18 Haziran 2018 Pazartesi

YEMEĞİN PARASI

 
Hoca Nasrettin’in Akşehir’de kadılık vazifesini yürütürken karşısına iki adam çıkmış. Birisi öteden beri cimriliği ile tanınmış bir aşçı, diğeri de boynu bükük bir fakir. Aşçı sözü almış :

– "Hocam demiş, ben bu adamdan davacıyım. Dükkanın önünde fasulye pişiriyordum. Tencerenin kenarından buğusu çıkıyordu yemeğin. Bu adam elinde somun ekmekle geldi. Kopardığı lokmaları yemeğin buğusuna tutup başladı atıştırmaya. Nihayet koca bir ekmeği bitirdi. Ondan fasulye buğusunun parasını istedim, vermedi."
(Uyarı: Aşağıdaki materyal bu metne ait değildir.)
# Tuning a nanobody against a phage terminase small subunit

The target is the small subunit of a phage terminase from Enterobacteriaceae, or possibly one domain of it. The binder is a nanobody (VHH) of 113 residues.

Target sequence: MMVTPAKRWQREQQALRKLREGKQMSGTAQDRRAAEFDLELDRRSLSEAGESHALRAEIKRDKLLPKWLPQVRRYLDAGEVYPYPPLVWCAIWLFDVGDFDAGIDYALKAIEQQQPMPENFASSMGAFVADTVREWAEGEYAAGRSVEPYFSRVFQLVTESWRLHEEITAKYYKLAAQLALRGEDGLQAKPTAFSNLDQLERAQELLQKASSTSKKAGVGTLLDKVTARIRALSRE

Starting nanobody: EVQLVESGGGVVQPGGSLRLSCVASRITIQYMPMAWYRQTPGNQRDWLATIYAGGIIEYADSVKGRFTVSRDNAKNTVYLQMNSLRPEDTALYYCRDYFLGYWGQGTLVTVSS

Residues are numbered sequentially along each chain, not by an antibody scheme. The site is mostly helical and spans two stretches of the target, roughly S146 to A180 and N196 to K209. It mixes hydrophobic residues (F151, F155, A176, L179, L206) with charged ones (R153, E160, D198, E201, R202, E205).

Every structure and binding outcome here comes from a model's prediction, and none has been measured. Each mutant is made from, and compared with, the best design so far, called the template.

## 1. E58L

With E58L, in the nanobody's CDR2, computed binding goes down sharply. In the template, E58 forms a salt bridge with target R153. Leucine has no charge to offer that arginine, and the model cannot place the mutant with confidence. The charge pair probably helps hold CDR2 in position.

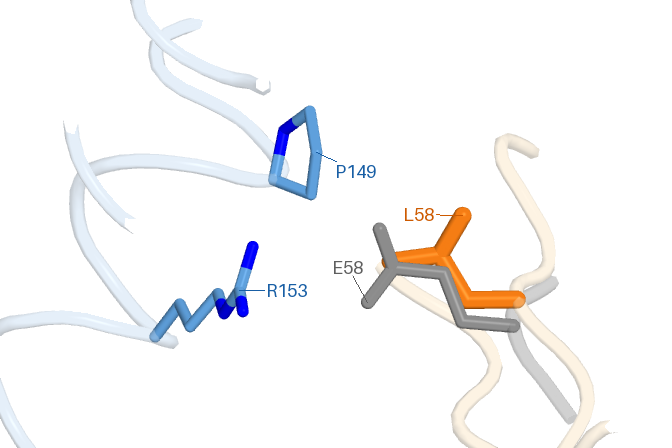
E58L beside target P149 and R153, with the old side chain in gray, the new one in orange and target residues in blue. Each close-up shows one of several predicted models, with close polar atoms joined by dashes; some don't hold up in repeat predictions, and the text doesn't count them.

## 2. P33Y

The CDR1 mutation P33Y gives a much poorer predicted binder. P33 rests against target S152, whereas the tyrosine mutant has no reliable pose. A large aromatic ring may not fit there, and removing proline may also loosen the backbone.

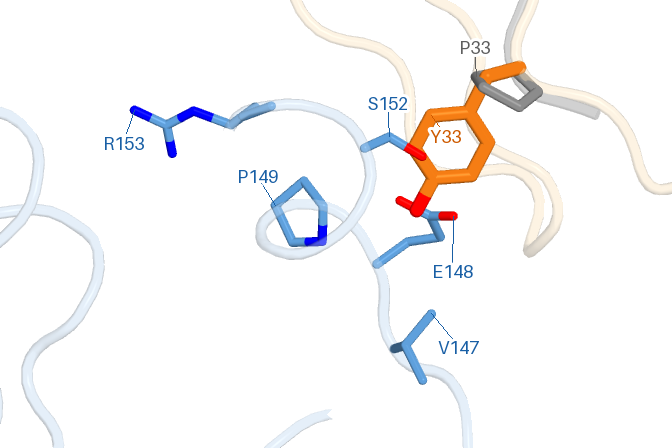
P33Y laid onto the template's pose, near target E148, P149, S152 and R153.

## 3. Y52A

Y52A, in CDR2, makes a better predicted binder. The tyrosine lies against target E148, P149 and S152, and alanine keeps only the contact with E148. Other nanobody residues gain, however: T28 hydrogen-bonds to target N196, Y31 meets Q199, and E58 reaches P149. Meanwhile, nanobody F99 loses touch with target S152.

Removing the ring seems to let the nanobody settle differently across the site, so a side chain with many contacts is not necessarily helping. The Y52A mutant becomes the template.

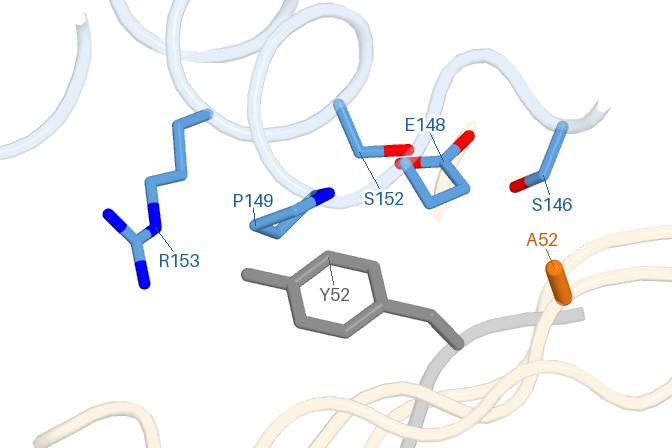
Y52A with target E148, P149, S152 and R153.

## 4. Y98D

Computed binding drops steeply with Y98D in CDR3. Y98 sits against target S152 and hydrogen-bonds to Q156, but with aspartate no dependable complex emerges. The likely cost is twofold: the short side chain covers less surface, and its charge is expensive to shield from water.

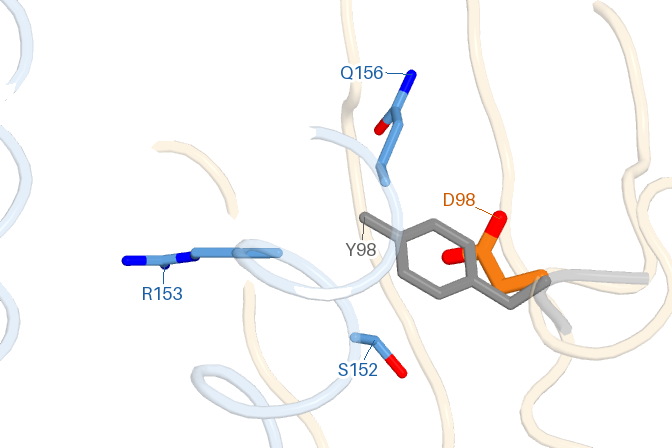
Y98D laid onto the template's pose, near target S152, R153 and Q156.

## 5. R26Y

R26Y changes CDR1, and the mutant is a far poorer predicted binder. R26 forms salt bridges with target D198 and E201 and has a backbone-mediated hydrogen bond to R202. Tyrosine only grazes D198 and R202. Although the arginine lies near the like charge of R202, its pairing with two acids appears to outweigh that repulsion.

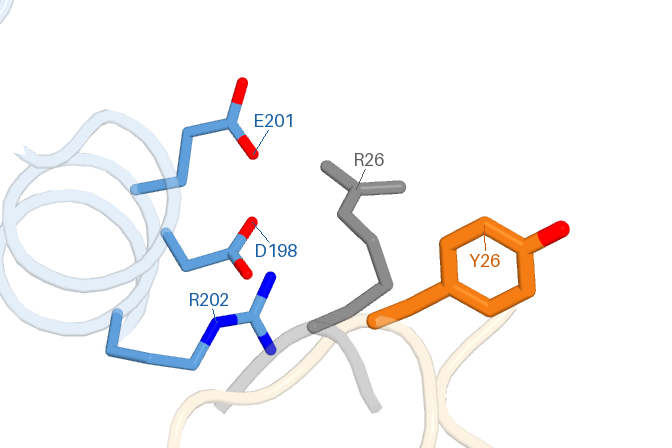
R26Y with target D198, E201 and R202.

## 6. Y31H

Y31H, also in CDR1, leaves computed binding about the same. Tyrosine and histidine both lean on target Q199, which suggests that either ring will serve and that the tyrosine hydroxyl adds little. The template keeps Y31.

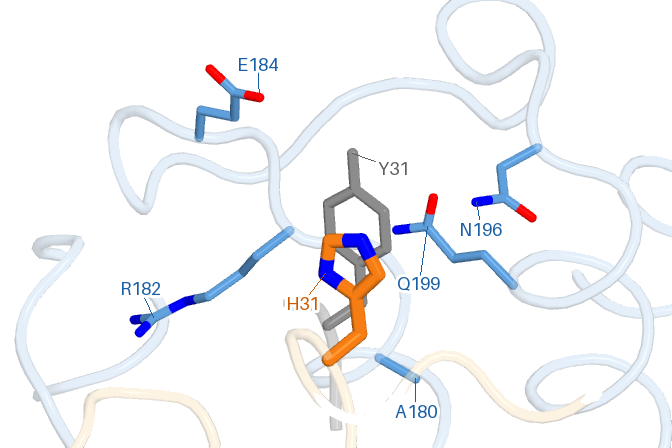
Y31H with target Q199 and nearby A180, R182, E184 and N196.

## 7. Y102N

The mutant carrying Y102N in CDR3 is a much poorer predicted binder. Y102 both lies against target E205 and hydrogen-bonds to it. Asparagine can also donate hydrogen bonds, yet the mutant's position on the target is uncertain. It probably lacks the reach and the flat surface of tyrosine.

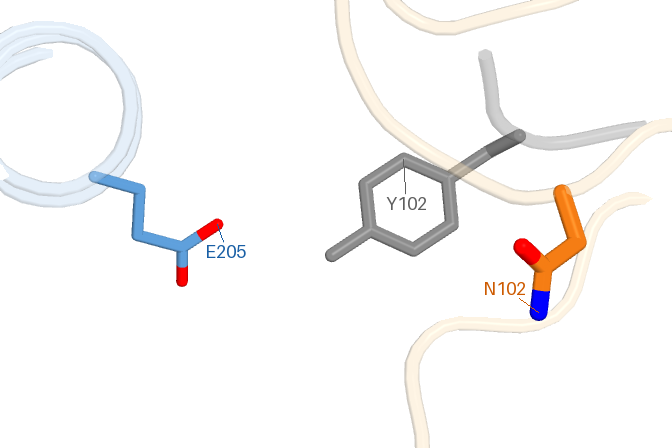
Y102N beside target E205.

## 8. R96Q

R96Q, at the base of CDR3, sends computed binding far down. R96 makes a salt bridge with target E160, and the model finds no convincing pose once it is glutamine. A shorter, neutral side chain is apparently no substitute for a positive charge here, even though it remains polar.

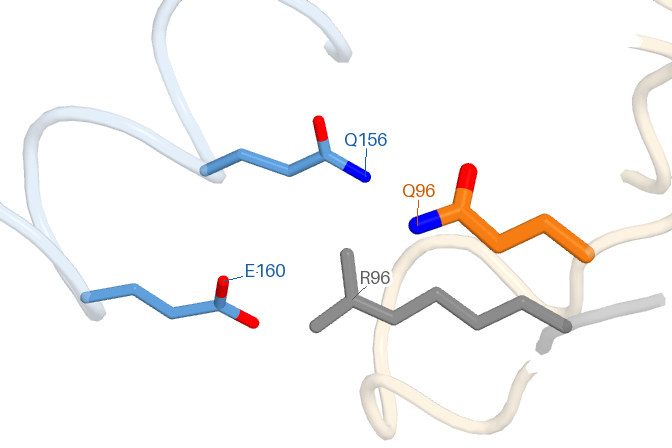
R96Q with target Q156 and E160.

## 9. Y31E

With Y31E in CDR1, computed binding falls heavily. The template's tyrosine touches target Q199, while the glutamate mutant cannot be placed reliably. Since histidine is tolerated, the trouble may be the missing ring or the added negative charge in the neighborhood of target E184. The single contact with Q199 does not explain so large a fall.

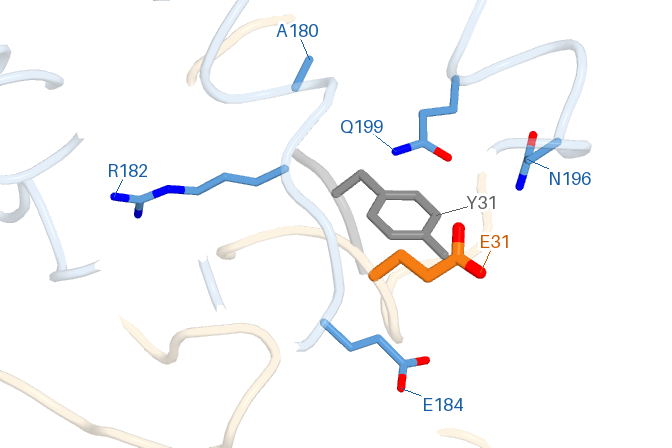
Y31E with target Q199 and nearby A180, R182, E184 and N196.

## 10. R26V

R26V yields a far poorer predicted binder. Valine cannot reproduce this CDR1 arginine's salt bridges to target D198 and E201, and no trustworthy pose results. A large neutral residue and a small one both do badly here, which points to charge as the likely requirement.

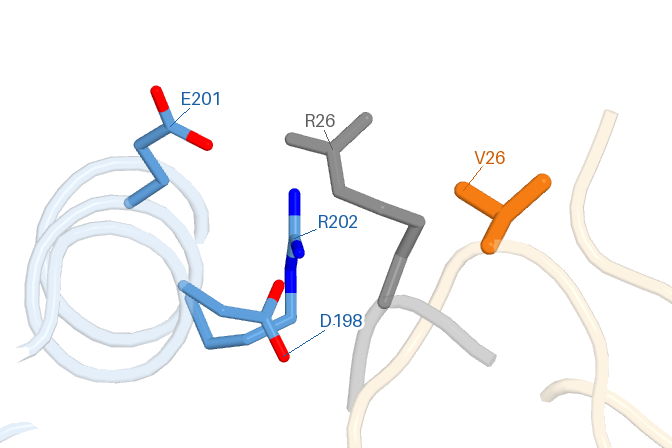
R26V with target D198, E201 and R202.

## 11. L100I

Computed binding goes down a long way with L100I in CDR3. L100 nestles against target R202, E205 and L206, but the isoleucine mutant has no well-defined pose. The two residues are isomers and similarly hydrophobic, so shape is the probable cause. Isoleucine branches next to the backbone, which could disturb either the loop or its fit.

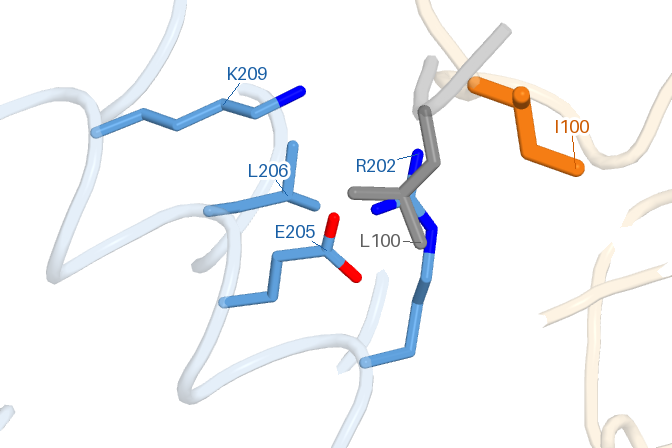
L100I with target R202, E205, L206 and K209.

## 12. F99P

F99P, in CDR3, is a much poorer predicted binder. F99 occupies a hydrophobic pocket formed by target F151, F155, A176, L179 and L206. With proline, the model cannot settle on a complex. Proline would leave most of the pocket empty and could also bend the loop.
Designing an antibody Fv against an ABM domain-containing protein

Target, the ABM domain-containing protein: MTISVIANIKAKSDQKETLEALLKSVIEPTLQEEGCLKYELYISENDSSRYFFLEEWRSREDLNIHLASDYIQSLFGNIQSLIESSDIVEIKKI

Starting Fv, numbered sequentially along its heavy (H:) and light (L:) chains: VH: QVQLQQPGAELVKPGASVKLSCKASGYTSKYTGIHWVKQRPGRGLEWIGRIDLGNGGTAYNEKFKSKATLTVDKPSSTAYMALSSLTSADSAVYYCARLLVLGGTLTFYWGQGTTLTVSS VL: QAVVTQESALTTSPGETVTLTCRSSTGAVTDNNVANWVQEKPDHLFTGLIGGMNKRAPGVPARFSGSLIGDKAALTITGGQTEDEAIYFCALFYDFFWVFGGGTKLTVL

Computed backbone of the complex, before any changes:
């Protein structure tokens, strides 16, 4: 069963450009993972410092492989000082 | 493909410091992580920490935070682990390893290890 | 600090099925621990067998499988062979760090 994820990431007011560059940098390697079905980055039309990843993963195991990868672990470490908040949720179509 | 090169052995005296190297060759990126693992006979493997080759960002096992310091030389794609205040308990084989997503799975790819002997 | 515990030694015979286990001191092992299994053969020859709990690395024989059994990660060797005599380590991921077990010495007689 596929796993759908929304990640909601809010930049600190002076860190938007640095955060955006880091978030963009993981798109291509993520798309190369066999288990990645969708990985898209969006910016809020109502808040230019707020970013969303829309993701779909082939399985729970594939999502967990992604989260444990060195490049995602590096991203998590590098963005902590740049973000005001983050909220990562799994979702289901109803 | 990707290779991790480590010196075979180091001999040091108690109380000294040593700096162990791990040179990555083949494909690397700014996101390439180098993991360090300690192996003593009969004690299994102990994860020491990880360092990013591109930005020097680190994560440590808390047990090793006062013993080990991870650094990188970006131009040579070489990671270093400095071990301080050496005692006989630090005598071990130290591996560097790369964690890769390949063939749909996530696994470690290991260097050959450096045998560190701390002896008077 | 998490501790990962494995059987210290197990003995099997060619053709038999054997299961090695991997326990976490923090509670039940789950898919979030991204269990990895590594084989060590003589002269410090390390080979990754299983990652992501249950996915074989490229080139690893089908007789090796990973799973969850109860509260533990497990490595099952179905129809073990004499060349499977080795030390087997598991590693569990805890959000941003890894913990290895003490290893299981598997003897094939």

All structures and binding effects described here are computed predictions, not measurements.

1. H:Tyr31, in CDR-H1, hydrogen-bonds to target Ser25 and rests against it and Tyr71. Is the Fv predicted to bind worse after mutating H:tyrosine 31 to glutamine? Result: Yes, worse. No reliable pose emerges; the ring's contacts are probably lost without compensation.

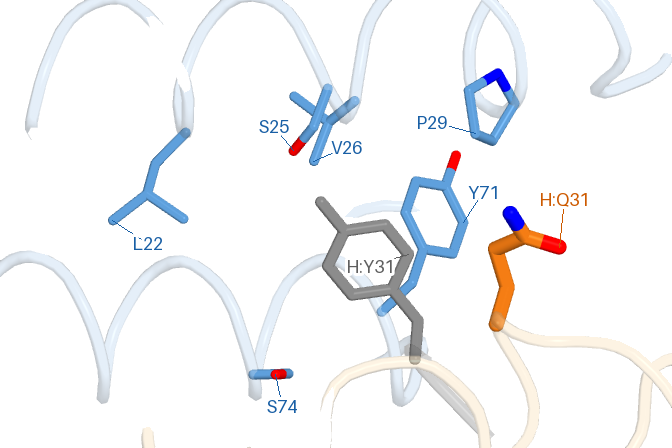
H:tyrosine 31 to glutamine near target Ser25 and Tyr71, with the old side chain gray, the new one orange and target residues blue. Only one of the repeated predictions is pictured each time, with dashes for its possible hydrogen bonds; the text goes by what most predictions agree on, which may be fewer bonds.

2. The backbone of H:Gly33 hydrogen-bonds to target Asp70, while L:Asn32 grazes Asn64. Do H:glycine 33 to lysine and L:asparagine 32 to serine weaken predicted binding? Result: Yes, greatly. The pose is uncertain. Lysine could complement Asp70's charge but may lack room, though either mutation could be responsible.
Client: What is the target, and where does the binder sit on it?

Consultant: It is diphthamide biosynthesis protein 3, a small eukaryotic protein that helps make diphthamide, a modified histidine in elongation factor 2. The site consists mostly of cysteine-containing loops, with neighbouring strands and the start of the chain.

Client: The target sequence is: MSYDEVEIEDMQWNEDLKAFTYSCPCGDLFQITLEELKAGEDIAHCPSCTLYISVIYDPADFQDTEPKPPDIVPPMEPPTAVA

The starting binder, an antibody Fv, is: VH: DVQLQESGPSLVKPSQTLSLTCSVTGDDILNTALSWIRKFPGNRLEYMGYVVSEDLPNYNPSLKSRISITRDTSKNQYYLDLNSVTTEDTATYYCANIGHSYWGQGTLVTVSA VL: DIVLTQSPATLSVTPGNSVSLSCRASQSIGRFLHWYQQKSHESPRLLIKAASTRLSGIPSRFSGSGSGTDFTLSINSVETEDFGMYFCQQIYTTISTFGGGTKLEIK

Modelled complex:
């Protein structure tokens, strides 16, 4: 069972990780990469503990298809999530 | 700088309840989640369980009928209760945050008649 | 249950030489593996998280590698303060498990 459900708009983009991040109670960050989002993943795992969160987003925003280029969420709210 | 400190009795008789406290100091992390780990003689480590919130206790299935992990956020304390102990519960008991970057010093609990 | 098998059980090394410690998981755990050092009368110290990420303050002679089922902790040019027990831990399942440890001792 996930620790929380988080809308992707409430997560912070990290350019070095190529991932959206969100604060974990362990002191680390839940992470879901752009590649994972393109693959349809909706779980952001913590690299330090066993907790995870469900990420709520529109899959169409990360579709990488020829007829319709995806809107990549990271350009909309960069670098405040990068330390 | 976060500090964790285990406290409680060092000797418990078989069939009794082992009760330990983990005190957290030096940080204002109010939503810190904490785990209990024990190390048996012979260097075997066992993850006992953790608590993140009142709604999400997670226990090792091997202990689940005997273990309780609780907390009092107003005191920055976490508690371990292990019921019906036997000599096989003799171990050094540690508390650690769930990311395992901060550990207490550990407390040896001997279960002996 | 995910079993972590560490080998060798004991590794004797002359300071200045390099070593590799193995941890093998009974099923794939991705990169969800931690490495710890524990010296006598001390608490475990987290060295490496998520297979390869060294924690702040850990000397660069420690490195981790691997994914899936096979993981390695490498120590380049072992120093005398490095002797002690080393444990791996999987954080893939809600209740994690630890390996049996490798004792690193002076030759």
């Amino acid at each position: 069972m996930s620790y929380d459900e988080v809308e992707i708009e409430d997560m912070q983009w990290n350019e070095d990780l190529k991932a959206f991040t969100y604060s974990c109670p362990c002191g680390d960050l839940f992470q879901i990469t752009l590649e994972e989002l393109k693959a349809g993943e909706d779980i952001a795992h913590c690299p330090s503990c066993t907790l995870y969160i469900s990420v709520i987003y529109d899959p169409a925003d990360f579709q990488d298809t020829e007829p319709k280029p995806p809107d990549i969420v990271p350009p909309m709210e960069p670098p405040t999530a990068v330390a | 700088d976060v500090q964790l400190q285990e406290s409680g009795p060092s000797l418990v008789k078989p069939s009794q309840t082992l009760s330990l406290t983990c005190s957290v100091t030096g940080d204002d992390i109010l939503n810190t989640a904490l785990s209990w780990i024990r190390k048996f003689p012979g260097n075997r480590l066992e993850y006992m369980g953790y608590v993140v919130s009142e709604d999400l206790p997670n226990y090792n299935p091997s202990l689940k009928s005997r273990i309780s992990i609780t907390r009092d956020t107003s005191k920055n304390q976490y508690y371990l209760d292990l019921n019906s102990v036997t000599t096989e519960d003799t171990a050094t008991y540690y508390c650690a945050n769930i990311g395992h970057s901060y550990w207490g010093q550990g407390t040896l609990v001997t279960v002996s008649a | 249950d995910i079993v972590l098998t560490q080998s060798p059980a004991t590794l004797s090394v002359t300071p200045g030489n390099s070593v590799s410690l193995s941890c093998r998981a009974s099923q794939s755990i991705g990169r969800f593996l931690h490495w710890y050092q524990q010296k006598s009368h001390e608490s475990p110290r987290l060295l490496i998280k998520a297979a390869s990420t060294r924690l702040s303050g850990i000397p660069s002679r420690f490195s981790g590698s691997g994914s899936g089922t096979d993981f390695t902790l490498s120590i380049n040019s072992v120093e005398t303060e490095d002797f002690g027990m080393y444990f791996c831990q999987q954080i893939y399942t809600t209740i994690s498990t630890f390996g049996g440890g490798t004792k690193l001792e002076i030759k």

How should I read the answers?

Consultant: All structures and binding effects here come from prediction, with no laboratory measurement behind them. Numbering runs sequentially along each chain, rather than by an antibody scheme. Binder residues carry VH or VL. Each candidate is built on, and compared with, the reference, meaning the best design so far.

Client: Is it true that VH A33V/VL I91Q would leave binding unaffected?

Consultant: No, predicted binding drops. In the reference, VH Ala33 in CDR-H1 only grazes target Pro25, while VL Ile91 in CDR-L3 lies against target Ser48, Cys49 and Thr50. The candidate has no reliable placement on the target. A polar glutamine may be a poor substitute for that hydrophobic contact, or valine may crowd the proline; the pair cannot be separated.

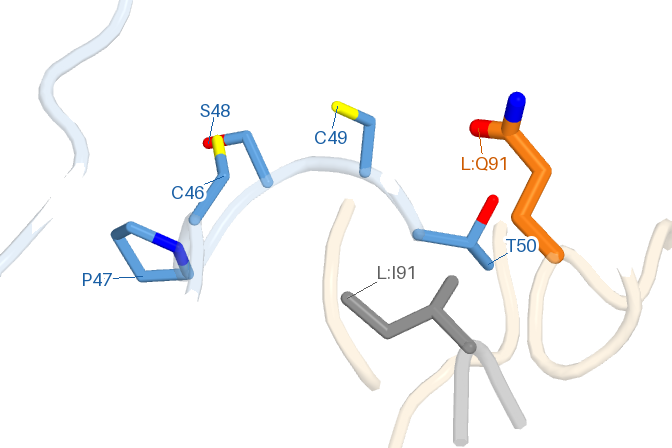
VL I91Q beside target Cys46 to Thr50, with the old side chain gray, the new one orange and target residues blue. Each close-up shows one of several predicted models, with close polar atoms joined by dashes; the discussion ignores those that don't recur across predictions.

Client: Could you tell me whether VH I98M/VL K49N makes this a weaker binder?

Nasrettin Hoca anlatılanları dikkatlice dinledikten sonra fakire dönüp :

– "Doğru mu bunlar ? "diye sormuş.

– "Evet, demiş " fakir adam.

– "Öyleyse para kesesini çıkar bakalım."

Zavallı fakir kadı efendiye karşı gelememiş. İçinde üç beş akçe bulunan para kesesini Nasrettin Hoca’ya uzatmış. Bu sefer aşçıyı çağırmış yanına. Keseyi kulağına yaklaştırarak şıngırdatmaya başlamış. Sonra da :

– "Haydi demiş aldın işte alacağını."

 Aşçı :

– "Nasıl olur? "diye şaşkınlığını belli etmiş. Paramı vermediniz henüz."

Hoca cevap vermiş :

– "Fazla uzatma, yemeğin buğusunu satan paranın da sesini alır elbet!"